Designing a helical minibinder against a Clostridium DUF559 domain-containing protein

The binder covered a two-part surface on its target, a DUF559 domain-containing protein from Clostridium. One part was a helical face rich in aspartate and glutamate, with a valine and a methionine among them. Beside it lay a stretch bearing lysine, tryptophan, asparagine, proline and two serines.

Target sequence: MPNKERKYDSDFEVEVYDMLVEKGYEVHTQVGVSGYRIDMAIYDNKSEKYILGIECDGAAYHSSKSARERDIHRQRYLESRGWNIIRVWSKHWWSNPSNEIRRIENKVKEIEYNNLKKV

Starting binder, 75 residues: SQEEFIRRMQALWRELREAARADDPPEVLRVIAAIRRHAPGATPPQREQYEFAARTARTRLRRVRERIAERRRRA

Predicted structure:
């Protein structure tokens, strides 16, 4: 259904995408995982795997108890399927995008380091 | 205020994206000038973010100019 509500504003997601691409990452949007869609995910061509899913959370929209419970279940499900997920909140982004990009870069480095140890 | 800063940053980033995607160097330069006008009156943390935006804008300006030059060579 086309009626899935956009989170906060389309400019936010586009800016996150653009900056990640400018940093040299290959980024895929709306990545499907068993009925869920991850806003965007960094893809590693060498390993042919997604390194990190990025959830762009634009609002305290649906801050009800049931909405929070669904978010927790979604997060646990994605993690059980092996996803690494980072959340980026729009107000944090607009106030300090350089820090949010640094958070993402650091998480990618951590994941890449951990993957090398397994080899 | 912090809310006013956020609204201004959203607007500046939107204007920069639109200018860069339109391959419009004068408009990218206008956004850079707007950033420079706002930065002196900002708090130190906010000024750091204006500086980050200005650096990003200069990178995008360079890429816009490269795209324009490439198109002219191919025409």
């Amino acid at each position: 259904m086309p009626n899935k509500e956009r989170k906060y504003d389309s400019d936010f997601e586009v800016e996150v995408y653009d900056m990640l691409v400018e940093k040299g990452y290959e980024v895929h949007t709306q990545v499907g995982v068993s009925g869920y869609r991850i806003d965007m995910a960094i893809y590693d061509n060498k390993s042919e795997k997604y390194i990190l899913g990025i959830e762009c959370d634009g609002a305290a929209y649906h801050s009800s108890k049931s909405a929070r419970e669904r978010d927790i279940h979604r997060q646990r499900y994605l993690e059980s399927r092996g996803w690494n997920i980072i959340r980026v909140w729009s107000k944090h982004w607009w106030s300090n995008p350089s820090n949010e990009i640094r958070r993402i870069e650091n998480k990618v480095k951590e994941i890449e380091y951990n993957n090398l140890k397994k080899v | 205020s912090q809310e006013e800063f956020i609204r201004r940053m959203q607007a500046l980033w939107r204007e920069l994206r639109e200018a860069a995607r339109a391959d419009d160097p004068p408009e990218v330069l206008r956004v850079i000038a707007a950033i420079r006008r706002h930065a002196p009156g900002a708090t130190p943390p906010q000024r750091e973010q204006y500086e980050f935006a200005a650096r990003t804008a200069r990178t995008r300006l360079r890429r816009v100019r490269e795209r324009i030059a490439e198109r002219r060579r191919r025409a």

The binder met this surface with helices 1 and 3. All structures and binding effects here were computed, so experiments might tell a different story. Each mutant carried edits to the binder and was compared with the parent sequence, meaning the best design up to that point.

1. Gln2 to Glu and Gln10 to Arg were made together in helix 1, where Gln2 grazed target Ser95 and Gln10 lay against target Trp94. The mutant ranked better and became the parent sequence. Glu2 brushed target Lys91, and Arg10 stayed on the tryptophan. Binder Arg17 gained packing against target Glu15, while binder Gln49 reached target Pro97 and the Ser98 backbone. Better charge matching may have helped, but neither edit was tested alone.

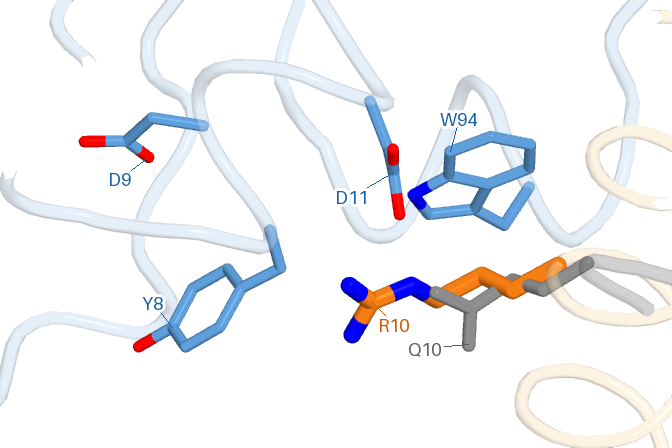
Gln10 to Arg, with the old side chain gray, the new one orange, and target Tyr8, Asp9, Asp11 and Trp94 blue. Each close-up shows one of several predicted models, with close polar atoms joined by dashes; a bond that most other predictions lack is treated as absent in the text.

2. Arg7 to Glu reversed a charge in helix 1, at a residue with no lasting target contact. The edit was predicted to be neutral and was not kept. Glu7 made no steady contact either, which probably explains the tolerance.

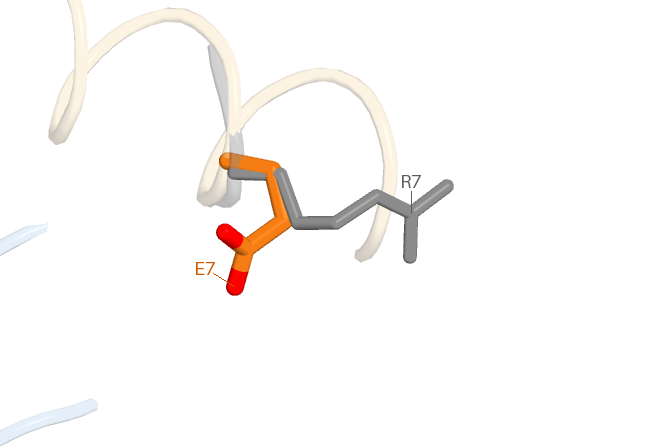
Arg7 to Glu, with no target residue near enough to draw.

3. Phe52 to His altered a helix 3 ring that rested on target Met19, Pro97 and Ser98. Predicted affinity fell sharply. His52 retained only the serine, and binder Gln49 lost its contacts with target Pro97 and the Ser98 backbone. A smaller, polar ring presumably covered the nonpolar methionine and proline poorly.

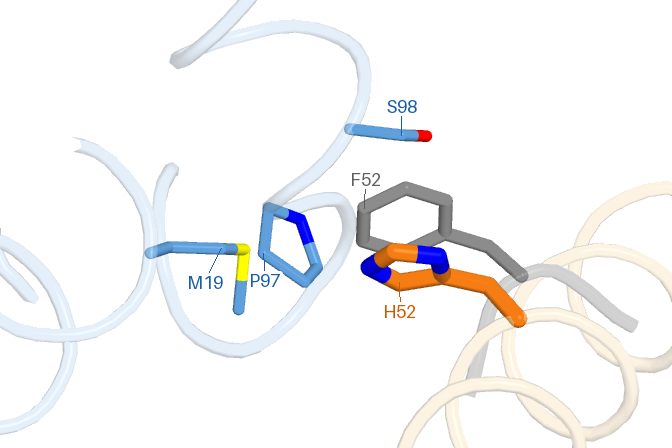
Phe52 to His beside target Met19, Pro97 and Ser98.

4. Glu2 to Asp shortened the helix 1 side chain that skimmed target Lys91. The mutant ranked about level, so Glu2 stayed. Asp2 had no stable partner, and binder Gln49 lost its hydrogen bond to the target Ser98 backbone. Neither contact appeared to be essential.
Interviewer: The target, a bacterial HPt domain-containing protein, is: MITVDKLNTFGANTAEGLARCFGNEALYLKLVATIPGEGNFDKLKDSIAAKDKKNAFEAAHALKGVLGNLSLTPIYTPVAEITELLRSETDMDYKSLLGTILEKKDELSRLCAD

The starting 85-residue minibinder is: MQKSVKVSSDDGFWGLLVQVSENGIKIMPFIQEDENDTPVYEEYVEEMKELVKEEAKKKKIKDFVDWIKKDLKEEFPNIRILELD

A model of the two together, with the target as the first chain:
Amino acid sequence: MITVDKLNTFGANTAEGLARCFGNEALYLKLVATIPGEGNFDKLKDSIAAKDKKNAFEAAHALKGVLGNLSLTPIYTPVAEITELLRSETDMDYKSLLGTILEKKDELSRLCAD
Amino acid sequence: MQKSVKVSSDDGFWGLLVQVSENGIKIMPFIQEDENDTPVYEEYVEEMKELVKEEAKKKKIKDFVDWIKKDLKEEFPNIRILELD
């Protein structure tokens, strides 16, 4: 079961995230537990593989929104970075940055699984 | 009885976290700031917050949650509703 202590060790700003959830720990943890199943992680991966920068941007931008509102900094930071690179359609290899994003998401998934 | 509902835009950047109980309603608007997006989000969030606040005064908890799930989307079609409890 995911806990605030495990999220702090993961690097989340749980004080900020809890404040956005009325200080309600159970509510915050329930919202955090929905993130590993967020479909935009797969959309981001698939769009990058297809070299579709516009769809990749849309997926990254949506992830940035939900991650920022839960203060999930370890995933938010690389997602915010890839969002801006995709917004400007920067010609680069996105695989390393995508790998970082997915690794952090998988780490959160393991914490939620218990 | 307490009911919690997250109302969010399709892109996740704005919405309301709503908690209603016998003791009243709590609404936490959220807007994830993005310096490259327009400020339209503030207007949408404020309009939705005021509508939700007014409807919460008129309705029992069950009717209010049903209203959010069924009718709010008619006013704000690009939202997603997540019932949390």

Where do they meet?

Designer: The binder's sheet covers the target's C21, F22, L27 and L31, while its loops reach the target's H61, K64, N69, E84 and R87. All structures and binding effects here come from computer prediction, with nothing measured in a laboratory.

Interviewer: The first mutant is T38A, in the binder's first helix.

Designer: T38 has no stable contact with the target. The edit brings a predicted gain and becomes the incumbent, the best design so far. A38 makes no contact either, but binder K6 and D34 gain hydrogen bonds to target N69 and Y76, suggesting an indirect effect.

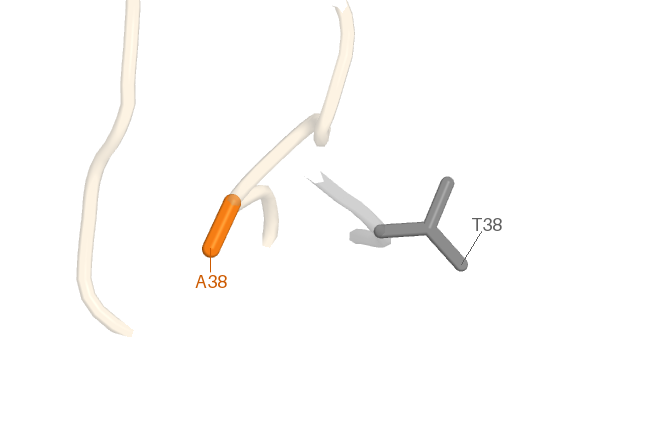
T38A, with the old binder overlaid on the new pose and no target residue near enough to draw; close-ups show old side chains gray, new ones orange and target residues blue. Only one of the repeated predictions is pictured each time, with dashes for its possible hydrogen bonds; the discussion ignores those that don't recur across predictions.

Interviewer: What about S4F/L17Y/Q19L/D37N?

▸ **Action item**
Go through the listing, and whenever a line contains the string "parent", copy that line.

▸ **The answer**
The binder met this surface with helices 1 and 3. All structures and binding effects here were computed, so experiments might tell a different story. Each mutant carried edits to the binder and was compared with the parent sequence, meaning the best design up to that point.
1. Gln2 to Glu and Gln10 to Arg were made together in helix 1, where Gln2 grazed target Ser95 and Gln10 lay against target Trp94. The mutant ranked better and became the parent sequence. Glu2 brushed target Lys91, and Arg10 stayed on the tryptophan. Binder Arg17 gained packing against target Glu15, while binder Gln49 reached target Pro97 and the Ser98 backbone. Better charge matching may have helped, but neither edit was tested alone.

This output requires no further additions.